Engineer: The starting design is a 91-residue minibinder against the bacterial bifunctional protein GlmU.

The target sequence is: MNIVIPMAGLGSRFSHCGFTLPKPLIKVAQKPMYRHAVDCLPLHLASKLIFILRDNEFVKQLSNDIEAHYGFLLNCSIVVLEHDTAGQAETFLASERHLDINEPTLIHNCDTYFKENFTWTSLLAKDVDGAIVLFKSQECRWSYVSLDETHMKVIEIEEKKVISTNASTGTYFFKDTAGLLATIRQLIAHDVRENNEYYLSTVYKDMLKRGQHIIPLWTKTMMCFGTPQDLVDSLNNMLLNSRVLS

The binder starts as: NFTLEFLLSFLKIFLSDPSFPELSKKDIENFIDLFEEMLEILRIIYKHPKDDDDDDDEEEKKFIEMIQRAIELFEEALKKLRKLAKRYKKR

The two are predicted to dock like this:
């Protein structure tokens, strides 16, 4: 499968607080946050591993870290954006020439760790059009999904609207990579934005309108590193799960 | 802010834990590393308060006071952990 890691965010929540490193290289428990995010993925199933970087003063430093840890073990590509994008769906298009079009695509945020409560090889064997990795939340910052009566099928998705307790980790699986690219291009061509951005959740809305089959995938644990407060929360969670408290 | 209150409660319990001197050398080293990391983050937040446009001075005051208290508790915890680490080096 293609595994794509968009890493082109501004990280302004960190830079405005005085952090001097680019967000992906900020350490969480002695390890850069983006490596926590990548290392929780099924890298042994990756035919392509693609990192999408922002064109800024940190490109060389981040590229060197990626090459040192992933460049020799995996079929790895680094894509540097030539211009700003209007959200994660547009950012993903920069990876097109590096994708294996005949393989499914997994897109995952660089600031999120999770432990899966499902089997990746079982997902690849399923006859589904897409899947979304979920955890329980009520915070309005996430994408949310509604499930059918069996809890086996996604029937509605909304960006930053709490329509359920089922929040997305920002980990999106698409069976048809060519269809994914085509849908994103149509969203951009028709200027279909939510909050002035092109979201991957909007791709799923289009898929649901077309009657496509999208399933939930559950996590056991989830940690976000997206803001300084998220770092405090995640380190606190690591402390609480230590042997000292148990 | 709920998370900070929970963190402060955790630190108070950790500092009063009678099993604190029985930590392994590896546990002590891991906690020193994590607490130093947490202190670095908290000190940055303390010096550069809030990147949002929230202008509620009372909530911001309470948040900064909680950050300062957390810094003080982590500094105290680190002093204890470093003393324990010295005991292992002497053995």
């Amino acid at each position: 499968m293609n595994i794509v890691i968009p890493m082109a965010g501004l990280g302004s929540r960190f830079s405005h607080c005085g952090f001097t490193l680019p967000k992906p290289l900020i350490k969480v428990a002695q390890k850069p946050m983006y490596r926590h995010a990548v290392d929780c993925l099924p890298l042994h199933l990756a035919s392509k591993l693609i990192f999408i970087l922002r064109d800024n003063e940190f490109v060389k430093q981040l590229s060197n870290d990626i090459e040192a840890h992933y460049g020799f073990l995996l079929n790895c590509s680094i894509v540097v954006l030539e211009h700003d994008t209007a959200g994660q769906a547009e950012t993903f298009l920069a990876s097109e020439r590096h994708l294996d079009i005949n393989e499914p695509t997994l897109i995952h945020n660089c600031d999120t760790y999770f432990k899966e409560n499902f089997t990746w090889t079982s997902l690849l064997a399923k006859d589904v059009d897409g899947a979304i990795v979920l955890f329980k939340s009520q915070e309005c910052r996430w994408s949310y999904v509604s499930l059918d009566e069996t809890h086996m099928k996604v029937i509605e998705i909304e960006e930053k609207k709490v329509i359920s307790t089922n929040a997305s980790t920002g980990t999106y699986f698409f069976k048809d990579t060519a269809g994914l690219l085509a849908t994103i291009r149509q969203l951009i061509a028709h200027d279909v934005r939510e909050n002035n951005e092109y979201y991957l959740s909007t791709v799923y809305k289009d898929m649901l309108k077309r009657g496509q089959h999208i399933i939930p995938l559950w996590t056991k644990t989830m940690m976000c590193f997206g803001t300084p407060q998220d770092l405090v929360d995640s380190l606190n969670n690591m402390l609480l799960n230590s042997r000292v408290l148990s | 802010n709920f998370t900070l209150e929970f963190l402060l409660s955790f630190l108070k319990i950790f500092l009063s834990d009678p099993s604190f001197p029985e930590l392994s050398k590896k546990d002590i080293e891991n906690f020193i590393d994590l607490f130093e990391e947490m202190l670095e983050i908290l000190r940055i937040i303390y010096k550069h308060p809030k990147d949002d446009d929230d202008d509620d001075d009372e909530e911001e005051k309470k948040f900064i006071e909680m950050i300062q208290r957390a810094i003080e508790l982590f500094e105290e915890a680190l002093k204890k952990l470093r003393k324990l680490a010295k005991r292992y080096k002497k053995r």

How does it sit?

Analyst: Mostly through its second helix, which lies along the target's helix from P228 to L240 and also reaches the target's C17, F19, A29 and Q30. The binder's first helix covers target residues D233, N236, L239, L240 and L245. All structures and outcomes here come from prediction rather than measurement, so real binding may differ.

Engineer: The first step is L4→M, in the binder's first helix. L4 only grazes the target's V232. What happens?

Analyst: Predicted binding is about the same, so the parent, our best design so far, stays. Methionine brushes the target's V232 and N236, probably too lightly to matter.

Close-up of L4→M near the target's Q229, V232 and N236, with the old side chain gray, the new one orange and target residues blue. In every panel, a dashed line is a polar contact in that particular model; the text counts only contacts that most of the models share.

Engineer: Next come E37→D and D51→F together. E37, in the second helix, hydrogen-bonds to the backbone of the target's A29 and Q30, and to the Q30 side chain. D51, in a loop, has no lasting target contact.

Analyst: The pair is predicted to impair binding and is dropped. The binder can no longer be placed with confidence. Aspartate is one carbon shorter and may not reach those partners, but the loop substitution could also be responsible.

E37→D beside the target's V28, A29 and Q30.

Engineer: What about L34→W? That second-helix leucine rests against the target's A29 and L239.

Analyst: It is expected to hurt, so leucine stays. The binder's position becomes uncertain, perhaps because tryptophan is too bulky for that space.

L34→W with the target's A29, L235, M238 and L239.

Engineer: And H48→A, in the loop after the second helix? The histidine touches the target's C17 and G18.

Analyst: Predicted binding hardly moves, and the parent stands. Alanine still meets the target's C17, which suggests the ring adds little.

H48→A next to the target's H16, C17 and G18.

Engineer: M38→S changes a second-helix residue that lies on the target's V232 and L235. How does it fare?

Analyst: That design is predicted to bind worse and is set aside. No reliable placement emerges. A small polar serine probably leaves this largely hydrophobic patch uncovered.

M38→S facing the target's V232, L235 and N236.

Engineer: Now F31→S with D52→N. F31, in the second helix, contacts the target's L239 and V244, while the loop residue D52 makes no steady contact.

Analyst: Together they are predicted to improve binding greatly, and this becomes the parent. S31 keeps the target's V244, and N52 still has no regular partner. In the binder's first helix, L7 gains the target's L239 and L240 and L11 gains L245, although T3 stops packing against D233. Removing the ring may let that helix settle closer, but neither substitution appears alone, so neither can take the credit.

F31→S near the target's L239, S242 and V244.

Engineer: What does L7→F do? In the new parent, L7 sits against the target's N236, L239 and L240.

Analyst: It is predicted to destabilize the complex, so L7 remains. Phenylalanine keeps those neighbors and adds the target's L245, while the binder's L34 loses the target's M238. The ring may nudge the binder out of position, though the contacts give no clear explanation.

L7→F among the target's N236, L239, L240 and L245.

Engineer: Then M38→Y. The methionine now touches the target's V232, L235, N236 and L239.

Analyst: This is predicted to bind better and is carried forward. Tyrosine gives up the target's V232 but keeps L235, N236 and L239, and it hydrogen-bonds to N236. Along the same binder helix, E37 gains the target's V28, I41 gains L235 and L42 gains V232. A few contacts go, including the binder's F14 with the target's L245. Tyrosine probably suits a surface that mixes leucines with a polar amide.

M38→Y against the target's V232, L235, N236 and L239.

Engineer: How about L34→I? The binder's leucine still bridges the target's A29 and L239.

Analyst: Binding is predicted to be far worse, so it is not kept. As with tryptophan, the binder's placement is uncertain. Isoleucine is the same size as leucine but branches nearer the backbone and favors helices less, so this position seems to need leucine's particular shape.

########################################

How to complete this task>
Starting at the line above that contains "Engineer: The first", repeat each line exactly up to and including the line that contains "Analyst: Predicted binding is", and stop there.

Your solution>
Engineer: The first step is L4→M, in the binder's first helix. L4 only grazes the target's V232. What happens?

Analyst: Predicted binding is about the same, so the parent, our best design so far, stays. Methionine brushes the target's V232 and N236, probably too lightly to matter.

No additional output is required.